Chinook: Chinook were introduced in the 1870’s, but they eventually disappeared. In 1966 there was a collective effort from Michigan, New York, Wisconsin and Ontario to reintroduce them. Chinook males generally live for 1-2 years and females from 3-4 years. The mature females are obviously larger. Unlike Chinook in the Pacific Ocean, land locked Chinook stay in water less than 100 feet generally. Pacific Chinook can often be found from 100-200 feet of water, unless they are following the route they took as a smolt. Chinook in the Great Lakes take longer to mature than ocean run Chinook, mostly because of feed sources.
Rivers: In most rivers Chinook (Kings) start making their way up during late August and early September. By early October most Chinook have turned very dark and the run is almost at its end. This is similar to the spawning habits of Chinook on many parts of the west coast of North America.
Taste: Landlocked Chinook don’t taste anything like Chinook from the Pacific Ocean because the diet is much different. Pacific Chinook feed on a variety of things including herring, pilchards, shrimp, squid, krill, anchovies and needlefish. Landlocked Chinook feed on alewives and other small fish that are resident to fresh water.
Coho Salmon: Coho have been in the Great Lake system for around 50 years. They generally spawn in October, as they would in the Pacific Coast. Coho salmon can generally be caught casting from shore until it warms up in June. After that, they head towards the cooler deeper water. Coho can be caught trolling while fishing Chinook and trout since all three feed on the same bait fish.

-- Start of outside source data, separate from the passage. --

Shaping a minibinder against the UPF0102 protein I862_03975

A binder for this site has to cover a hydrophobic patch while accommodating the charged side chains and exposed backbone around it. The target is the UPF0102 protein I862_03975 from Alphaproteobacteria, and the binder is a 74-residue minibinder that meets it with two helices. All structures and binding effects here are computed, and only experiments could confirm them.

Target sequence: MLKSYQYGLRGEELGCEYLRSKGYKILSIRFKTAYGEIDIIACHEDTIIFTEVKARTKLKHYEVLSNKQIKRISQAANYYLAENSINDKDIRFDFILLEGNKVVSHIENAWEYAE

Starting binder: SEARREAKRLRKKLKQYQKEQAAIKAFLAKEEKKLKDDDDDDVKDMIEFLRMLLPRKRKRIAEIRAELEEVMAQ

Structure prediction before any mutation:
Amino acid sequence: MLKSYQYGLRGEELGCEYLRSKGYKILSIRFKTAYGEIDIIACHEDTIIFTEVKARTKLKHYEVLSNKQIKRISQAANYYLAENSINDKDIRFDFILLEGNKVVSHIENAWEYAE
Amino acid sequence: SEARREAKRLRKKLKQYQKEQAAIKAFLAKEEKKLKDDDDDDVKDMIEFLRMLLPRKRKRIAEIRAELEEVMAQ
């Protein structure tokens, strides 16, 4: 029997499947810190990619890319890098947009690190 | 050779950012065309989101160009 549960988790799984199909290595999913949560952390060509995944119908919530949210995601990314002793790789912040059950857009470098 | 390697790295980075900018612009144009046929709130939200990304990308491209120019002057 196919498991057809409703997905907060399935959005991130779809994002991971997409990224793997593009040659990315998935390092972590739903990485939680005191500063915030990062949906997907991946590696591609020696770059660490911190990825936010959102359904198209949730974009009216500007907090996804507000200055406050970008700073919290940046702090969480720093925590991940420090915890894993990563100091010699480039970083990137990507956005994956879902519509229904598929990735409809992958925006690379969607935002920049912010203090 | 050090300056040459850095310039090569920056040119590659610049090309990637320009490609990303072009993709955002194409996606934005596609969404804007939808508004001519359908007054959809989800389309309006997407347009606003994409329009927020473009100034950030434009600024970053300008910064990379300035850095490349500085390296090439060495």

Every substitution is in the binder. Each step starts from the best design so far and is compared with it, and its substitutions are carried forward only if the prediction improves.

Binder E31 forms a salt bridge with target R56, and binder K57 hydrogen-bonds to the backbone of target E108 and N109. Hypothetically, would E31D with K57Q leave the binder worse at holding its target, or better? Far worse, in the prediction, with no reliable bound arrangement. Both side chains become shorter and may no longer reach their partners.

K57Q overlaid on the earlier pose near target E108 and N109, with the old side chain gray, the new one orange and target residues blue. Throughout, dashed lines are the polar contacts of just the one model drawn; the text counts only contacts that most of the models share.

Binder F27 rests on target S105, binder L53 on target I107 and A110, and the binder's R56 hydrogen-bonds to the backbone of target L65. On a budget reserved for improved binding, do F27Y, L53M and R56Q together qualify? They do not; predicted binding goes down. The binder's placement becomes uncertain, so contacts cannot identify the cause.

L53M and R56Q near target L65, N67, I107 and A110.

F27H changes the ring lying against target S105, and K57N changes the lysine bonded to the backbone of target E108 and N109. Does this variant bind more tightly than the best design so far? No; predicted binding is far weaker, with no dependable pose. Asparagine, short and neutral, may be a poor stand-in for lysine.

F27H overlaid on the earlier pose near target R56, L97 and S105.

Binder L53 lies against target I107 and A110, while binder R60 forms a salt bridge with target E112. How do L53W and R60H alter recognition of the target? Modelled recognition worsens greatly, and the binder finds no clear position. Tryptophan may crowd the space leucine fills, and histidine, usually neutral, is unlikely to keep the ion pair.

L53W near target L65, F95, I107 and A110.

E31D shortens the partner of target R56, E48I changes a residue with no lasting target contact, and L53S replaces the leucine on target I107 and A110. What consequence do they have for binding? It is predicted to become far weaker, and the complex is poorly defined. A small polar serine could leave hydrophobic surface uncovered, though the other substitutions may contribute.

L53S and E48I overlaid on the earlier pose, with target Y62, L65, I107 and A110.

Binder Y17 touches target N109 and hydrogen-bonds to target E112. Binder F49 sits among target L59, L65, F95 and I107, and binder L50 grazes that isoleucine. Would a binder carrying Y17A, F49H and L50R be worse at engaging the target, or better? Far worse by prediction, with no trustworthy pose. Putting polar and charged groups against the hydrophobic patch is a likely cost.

Rivers: Coho follow about the same timeline as Chinook (Kings) in most rivers coming from the great lakes. Coho are outnumbered by Chinook in most rivers.
Pink Salmon: Pinks were introduced during the 1950’s. Pinks usually spawn every two years, however, some pinks take longer to grow in the lake system and therefore take up to three years to mature, so some pinks will be in the river system every year.